In the line-by-line mode it is enough to just specify the desired downsampling factor. As pRT intrinsically has a spacing of \(\lambda / \Delta \lambda = 10^6\), a spacing of \(\lambda / \Delta \lambda = 250,000\) can be achieved when requesting a downsampling factor of \(10^6/250,000 = 4\). This is then done by setting lbl_opacity_sampling = 4 when creating the pRT object. We compare a nominal and downsampled case below, again by copying the tutorial:

[13]:
atmosphere_high_res = Radtrans(line_species = ['H2O_main_iso',
                                      'CO_all_iso',
                                      'CH4_main_iso',
                                      'CO2_main_iso',
                                      'Na',
                                      'K'],
                      rayleigh_species = ['H2', 'He'],
                      continuum_opacities = ['H2-H2', 'H2-He'],
                      wlen_bords_micron = [2.2, 2.4],
                      mode = 'lbl')

atmosphere_low_res = Radtrans(line_species = ['H2O_main_iso',
                                      'CO_all_iso',
                                      'CH4_main_iso',
                                      'CO2_main_iso',
                                      'Na',
                                      'K'],
                      rayleigh_species = ['H2', 'He'],
                      continuum_opacities = ['H2-H2', 'H2-He'],
                      wlen_bords_micron = [2.2, 2.4],
                      lbl_opacity_sampling = 4,
                      mode = 'lbl')

pressures = np.logspace(-10, 2, 130)
atmosphere_high_res.setup_opa_structure(pressures)
atmosphere_low_res.setup_opa_structure(pressures)

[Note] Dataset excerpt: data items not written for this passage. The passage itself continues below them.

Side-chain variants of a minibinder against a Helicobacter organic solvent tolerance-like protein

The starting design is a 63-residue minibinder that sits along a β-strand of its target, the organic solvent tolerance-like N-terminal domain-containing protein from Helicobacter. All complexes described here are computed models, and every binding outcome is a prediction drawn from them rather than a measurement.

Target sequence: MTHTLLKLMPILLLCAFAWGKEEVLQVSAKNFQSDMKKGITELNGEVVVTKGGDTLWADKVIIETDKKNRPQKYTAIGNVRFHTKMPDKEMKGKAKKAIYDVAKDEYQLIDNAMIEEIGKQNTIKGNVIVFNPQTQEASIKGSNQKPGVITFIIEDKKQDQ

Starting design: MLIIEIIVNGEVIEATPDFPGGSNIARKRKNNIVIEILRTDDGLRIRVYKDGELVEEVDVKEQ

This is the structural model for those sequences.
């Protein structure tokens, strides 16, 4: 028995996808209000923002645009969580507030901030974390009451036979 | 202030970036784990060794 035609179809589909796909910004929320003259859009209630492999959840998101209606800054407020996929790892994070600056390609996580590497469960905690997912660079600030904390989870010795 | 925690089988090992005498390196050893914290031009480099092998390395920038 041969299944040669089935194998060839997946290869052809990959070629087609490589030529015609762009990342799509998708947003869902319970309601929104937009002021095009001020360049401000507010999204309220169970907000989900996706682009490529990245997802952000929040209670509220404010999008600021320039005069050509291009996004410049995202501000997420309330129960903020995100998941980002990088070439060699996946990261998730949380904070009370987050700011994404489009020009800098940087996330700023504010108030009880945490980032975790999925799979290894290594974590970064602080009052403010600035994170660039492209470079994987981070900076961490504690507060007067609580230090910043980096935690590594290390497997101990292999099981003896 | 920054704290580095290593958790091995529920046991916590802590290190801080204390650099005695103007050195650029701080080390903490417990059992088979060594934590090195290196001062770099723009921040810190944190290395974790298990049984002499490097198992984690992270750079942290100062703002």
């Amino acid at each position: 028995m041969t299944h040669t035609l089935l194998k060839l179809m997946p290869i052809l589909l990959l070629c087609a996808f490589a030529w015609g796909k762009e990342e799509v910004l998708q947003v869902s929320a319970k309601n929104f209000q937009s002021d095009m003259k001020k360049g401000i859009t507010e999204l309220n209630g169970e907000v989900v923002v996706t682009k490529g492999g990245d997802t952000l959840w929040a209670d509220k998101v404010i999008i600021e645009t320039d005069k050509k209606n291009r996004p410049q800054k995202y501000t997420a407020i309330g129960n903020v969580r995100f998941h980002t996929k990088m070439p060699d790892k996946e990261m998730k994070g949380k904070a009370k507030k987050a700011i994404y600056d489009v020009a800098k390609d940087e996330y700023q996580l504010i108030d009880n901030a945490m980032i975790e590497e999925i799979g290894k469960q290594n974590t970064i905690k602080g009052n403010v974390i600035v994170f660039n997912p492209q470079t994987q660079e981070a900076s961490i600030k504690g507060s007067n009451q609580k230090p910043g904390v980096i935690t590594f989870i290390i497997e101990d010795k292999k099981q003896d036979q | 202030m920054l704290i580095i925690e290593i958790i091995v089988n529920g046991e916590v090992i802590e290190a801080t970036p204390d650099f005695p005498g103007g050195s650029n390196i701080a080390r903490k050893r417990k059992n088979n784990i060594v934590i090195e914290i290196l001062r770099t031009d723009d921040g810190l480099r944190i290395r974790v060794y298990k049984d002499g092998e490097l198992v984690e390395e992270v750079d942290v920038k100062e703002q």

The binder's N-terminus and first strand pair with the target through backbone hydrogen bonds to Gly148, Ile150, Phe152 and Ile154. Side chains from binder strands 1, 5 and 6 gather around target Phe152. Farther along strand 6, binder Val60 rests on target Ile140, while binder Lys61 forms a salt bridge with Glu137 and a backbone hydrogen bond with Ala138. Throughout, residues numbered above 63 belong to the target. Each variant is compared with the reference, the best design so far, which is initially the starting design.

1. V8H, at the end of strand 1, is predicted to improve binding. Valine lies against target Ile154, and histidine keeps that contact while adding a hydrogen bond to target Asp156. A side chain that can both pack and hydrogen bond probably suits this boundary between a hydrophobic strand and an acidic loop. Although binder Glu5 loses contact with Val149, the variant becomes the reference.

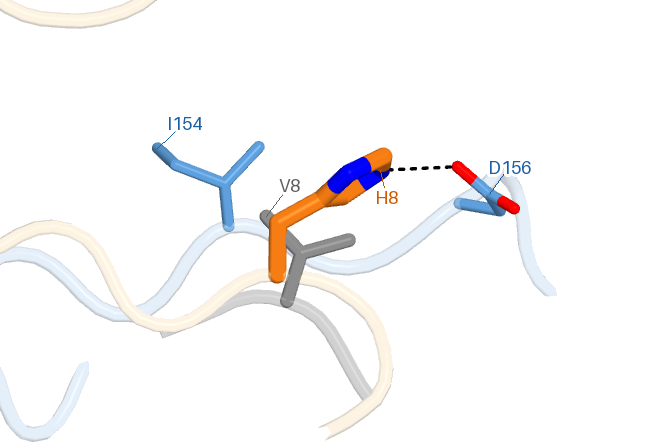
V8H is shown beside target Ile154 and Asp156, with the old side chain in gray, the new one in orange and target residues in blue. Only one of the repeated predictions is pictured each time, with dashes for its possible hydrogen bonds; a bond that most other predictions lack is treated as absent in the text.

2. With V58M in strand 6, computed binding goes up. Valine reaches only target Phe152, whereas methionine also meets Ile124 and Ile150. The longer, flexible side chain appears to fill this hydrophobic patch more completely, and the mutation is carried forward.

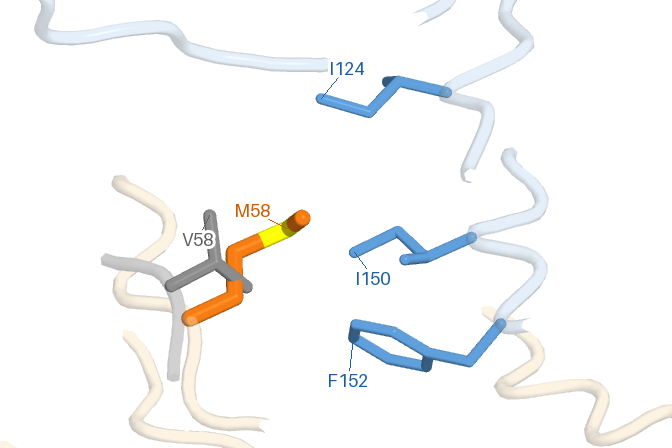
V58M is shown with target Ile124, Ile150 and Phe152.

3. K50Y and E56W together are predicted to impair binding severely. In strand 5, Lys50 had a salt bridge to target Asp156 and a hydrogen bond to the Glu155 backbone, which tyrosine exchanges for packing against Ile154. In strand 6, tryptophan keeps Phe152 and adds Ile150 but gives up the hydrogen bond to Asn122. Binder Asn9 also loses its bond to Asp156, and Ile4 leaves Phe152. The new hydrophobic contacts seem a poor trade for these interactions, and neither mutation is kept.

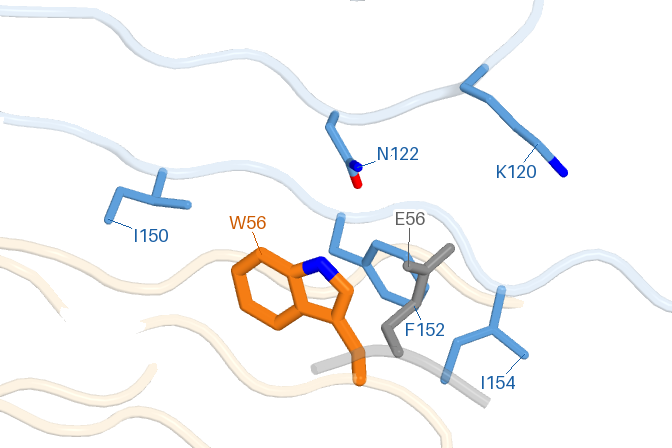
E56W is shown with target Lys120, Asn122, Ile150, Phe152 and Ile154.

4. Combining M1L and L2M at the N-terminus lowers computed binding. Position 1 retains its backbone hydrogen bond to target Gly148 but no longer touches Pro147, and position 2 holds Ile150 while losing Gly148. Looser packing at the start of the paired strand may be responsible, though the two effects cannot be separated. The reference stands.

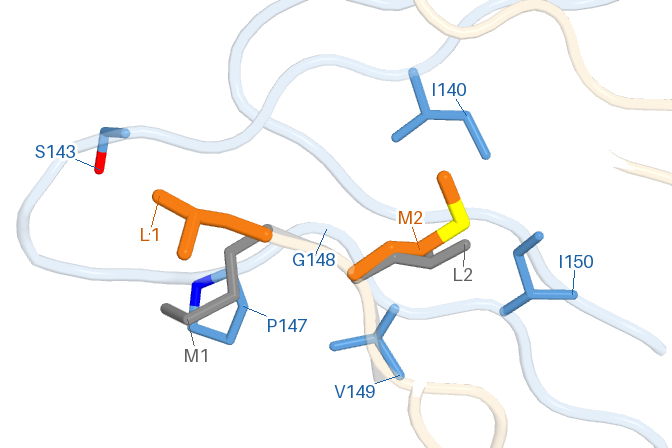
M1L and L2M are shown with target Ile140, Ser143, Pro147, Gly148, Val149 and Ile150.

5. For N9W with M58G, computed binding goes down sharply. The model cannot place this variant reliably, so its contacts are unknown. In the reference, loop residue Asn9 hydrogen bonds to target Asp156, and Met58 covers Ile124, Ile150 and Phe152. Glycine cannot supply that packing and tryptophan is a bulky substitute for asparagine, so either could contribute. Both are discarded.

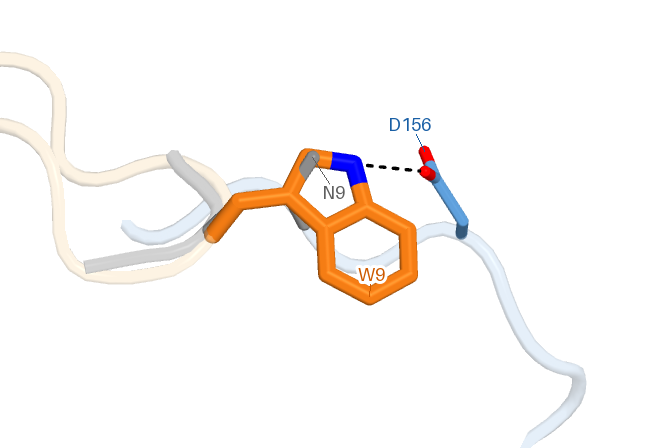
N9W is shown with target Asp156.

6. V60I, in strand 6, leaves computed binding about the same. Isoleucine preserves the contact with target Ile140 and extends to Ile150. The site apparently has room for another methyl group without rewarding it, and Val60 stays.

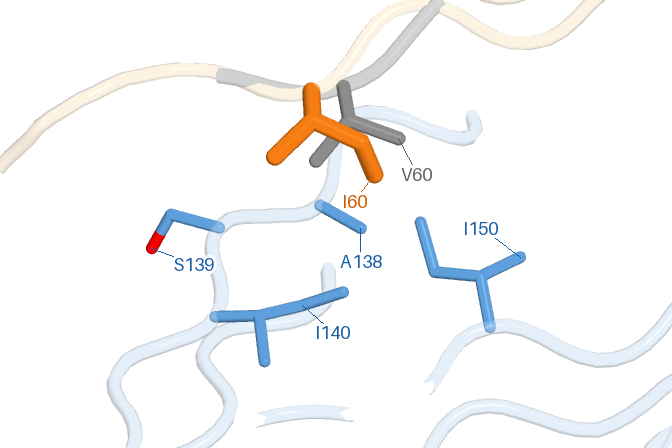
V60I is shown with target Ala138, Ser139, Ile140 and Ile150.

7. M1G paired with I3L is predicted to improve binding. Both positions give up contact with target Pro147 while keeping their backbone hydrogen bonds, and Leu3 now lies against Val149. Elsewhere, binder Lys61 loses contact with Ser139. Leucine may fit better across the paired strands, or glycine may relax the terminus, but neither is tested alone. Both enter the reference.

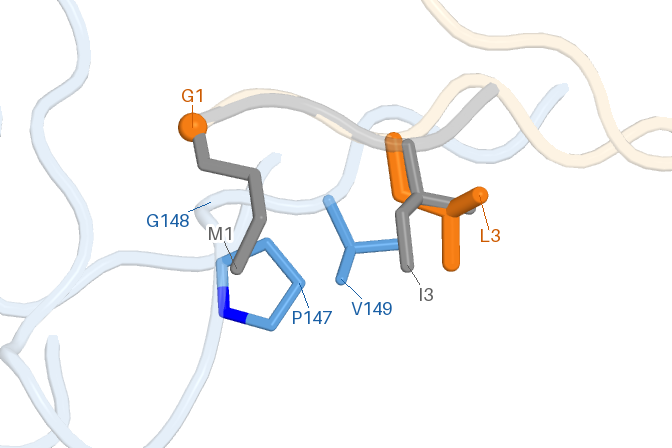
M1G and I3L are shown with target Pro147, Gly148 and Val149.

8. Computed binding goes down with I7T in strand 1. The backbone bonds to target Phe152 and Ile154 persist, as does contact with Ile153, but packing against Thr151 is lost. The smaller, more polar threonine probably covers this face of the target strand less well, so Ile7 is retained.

  Read CIA opacities for H2-H2...
  Read CIA opacities for H2-He...
 Done.


  Read CIA opacities for H2-H2...
  Read CIA opacities for H2-He...
 Done.

[14]:
R_pl = 1.838*nc.r_jup_mean
gravity = 1e1**2.45
P0 = 0.01

kappa_IR = 0.01
gamma = 0.4
T_int = 200.
T_equ = 1500.
temperature = nc.guillot_global(pressures, kappa_IR, gamma, gravity, T_int, T_equ)

mass_fractions = {}
mass_fractions['H2'] = 0.74 * np.ones_like(temperature)
mass_fractions['He'] = 0.24 * np.ones_like(temperature)
mass_fractions['H2O_main_iso'] = 0.001 * np.ones_like(temperature)
mass_fractions['CO_all_iso'] = 0.01 * np.ones_like(temperature)
mass_fractions['CO2_main_iso'] = 0.00001 * np.ones_like(temperature)
mass_fractions['CH4_main_iso'] = 0.000001 * np.ones_like(temperature)
mass_fractions['Na'] = 0.00001 * np.ones_like(temperature)
mass_fractions['K'] = 0.000001 * np.ones_like(temperature)

MMW = 2.33 * np.ones_like(temperature)
[15]:
atmosphere_high_res.calc_transm(temperature, mass_fractions, gravity, MMW, R_pl=R_pl, P0_bar=P0)
atmosphere_low_res.calc_transm(temperature, mass_fractions, gravity, MMW, R_pl=R_pl, P0_bar=P0)

import pylab as plt
plt.rcParams['figure.figsize'] = (10, 6)

plt.plot(nc.c/atmosphere_high_res.freq/1e-4,
         atmosphere_high_res.transm_rad/nc.r_jup_mean,
         label = 'nominal')
plt.plot(nc.c/atmosphere_low_res.freq/1e-4,
         atmosphere_low_res.transm_rad/nc.r_jup_mean,
         label = 'downsampled')

plt.xlabel('Wavelength (microns)')
plt.ylabel(r'Transit radius ($\rm R_{Jup}$)')
plt.legend(loc = 'best')
plt.show()
../../_images/content_notebooks_Rebinning_opacities_19_0.png

Zooming in a bit:

[17]:
plt.plot(nc.c/atmosphere_high_res.freq/1e-4,
         atmosphere_high_res.transm_rad/nc.r_jup_mean,
         label = 'nominal')
plt.plot(nc.c/atmosphere_low_res.freq/1e-4,
         atmosphere_low_res.transm_rad/nc.r_jup_mean,
         label = 'downsampled')

plt.xlim([2.301,2.3015])
plt.xscale('log')
plt.xlabel('Wavelength (microns)')
plt.ylabel(r'Transit radius ($\rm R_{Jup}$)')
plt.legend(loc = 'best')
plt.show()
../../_images/content_notebooks_Rebinning_opacities_21_0.png

Please always check that the difference between the downsampled spectrum and the spectrum at nominal resolution is negligible when both are binned down to the actual resolution of the data that you want to compare to.